I use C#. I have a string:
wordA wordB wordC wordB wordD
I need to match all occurrences of wordB between wordA and wordD. I use lookahead
Put the .*?
into the lookarounds:
(?<=wordA.*?)wordB(?=.*?wordD)
See the regex demo
Now, the pattern means:
(?<=wordA.*?)
- (a positive lookbehind) requires the presence of wordA
followed with any 0+ chars (as few as possible) immediately before...wordB
- word B(?=.*?wordD)
- (a positive lookahead) requires the presence of any 0+ chars (as few as possible) followed with a wordD
after them (so, it can be right after wordB
or after some chars).If you need to account for multiline input, compile the regex with RegexOptions.Singleline
flag so that .
could match a newline symbol (or prepend the pattern with (?s)

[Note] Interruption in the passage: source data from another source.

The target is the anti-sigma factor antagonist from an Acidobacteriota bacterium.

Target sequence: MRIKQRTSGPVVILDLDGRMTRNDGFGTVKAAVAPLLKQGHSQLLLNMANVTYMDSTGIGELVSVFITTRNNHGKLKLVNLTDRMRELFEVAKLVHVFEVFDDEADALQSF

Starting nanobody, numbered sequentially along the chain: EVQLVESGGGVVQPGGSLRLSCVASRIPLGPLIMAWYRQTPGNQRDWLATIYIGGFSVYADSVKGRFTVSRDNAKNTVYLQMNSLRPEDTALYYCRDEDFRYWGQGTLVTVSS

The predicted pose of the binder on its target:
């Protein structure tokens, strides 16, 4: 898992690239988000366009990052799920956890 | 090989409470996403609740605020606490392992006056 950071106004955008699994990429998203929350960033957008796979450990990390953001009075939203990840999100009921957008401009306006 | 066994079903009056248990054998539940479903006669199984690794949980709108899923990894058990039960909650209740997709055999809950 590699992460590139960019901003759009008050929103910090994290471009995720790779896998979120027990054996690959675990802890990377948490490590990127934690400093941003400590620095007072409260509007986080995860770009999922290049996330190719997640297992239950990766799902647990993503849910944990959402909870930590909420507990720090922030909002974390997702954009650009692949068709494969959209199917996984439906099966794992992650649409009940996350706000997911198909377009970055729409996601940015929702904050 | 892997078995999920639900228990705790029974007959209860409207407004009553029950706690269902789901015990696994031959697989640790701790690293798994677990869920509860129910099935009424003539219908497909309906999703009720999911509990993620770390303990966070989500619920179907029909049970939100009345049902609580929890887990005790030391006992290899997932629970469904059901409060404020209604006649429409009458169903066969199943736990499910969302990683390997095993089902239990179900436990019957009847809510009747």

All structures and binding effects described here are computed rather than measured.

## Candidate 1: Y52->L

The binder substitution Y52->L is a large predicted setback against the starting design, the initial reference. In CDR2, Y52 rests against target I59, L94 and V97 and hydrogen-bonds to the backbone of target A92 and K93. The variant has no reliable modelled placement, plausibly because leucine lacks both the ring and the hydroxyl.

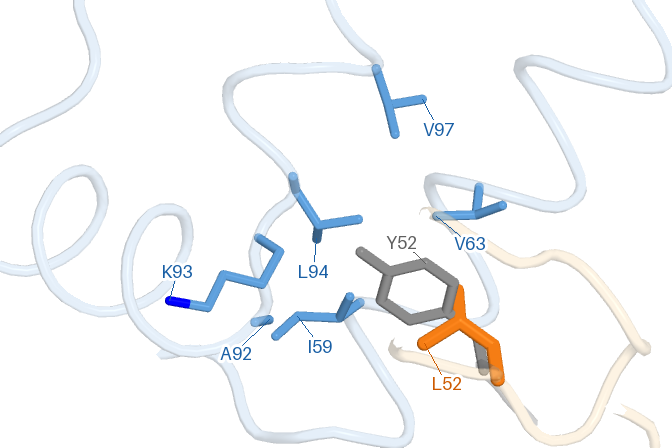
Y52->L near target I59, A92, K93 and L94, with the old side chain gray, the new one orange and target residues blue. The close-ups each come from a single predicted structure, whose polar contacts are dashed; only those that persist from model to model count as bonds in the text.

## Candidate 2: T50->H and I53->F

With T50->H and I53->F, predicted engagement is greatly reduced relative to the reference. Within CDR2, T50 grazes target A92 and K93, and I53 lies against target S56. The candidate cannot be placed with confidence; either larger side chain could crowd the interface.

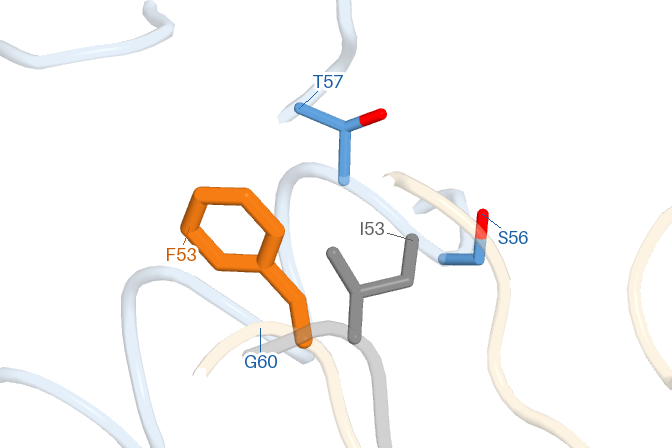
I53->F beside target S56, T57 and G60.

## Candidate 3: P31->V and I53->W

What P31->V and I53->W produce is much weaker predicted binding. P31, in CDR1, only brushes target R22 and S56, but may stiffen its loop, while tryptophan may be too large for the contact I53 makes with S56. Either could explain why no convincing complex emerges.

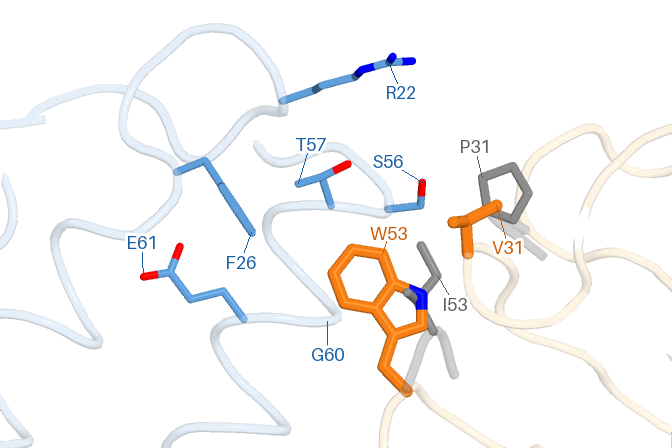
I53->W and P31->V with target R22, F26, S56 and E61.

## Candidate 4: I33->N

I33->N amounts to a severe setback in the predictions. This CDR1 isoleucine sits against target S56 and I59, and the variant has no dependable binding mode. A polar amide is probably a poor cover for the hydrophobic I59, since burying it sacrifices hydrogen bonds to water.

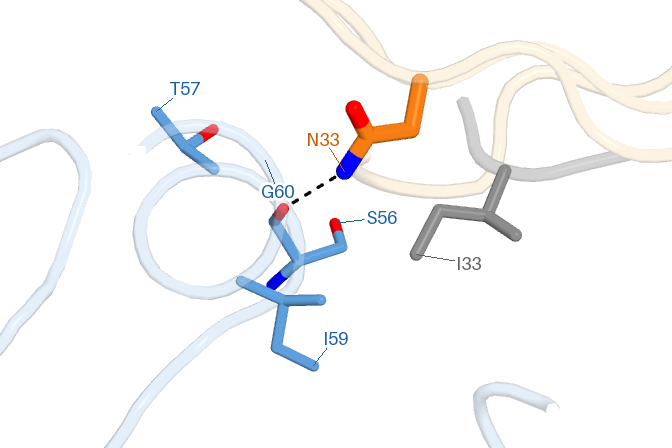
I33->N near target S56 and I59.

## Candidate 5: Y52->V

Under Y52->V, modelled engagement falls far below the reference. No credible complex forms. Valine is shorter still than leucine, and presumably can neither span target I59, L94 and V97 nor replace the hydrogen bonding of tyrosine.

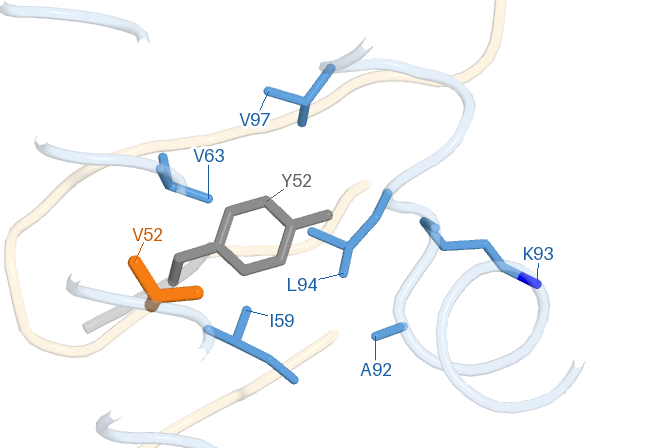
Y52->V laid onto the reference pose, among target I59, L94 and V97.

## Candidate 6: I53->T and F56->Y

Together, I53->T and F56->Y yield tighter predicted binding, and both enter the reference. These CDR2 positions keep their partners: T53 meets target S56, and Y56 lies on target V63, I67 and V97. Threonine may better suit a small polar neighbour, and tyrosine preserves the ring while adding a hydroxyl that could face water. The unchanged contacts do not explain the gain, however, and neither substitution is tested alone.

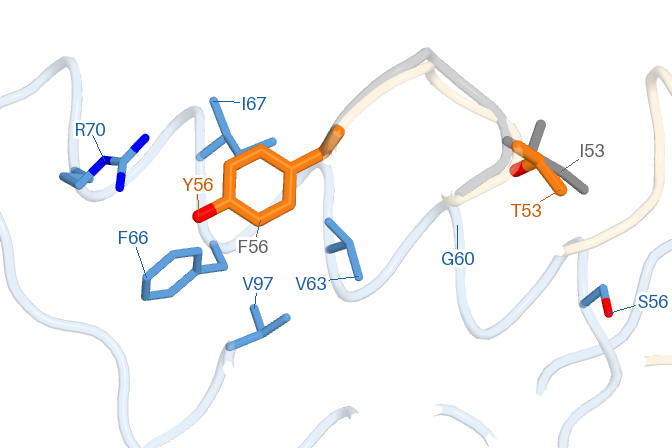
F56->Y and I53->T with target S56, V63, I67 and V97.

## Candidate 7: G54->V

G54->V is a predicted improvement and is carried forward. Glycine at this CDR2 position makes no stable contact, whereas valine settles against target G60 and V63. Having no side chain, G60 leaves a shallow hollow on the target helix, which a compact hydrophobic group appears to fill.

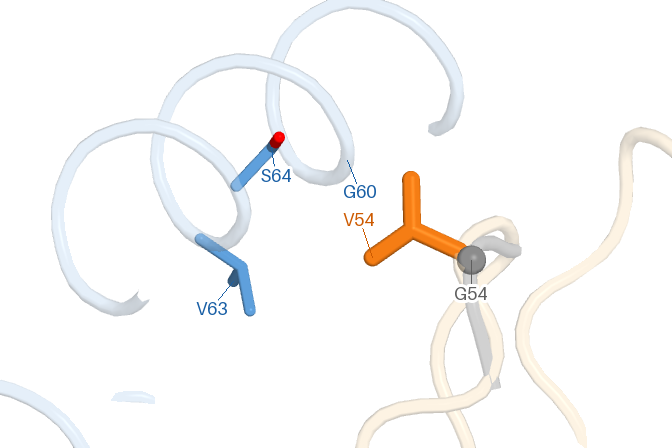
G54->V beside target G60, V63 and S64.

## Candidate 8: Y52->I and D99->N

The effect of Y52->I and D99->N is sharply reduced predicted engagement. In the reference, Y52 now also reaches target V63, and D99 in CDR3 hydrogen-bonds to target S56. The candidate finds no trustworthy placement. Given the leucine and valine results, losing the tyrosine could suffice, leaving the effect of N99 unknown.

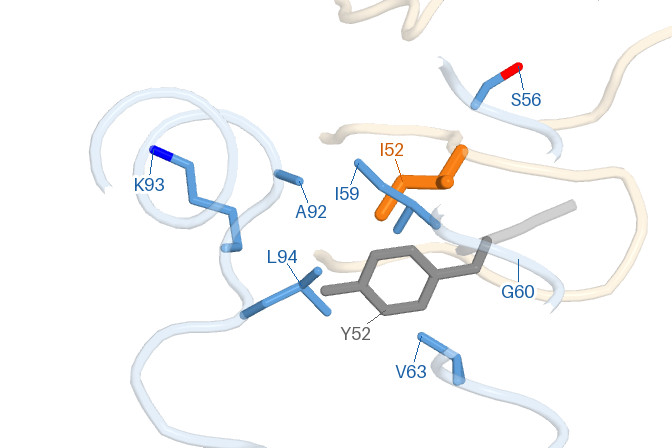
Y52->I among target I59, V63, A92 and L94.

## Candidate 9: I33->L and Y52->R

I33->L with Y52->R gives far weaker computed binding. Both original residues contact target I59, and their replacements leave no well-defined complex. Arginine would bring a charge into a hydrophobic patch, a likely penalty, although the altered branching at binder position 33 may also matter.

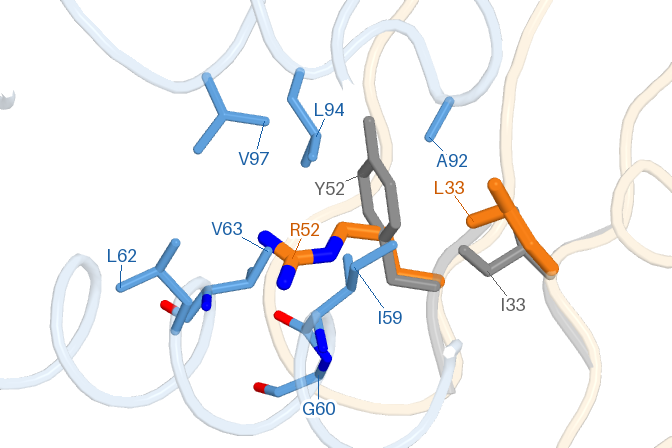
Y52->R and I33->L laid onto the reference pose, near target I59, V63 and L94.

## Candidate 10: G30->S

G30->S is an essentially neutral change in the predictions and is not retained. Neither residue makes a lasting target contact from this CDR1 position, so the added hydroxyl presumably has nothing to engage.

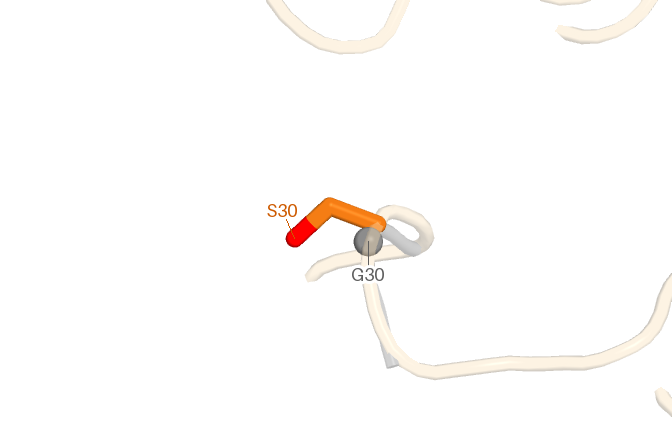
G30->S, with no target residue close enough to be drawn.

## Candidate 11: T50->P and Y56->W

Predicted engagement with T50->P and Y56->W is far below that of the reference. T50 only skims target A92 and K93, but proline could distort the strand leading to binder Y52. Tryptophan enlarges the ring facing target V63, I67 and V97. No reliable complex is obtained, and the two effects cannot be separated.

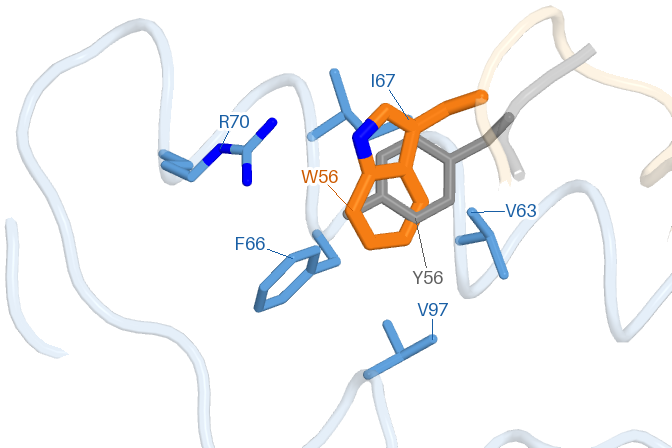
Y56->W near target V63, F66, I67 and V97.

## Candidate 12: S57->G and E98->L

inline modifier option - (?s)(?<=wordA.*?)wordB(?=.*?wordD)
).
If the "words" consist of letters/digits/underscores, and you need to match them as whole words, do not forget to wrap the wordA
, wordB
and wordD
with \b
s (word boundaries).
Always test your regexes in the target environment:
var s = "wordA wordB wordC wordB \n wordD";
var pattern = @"(?<=wordA.*?)wordB(?=.*?wordD)";
var result = Regex.Replace(s, pattern, "<<<$&>>>", RegexOptions.Singleline);
Console.WriteLine(result);
// => wordA <<<wordB>>> wordC <<<wordB>>>
// wordD
See C# demo.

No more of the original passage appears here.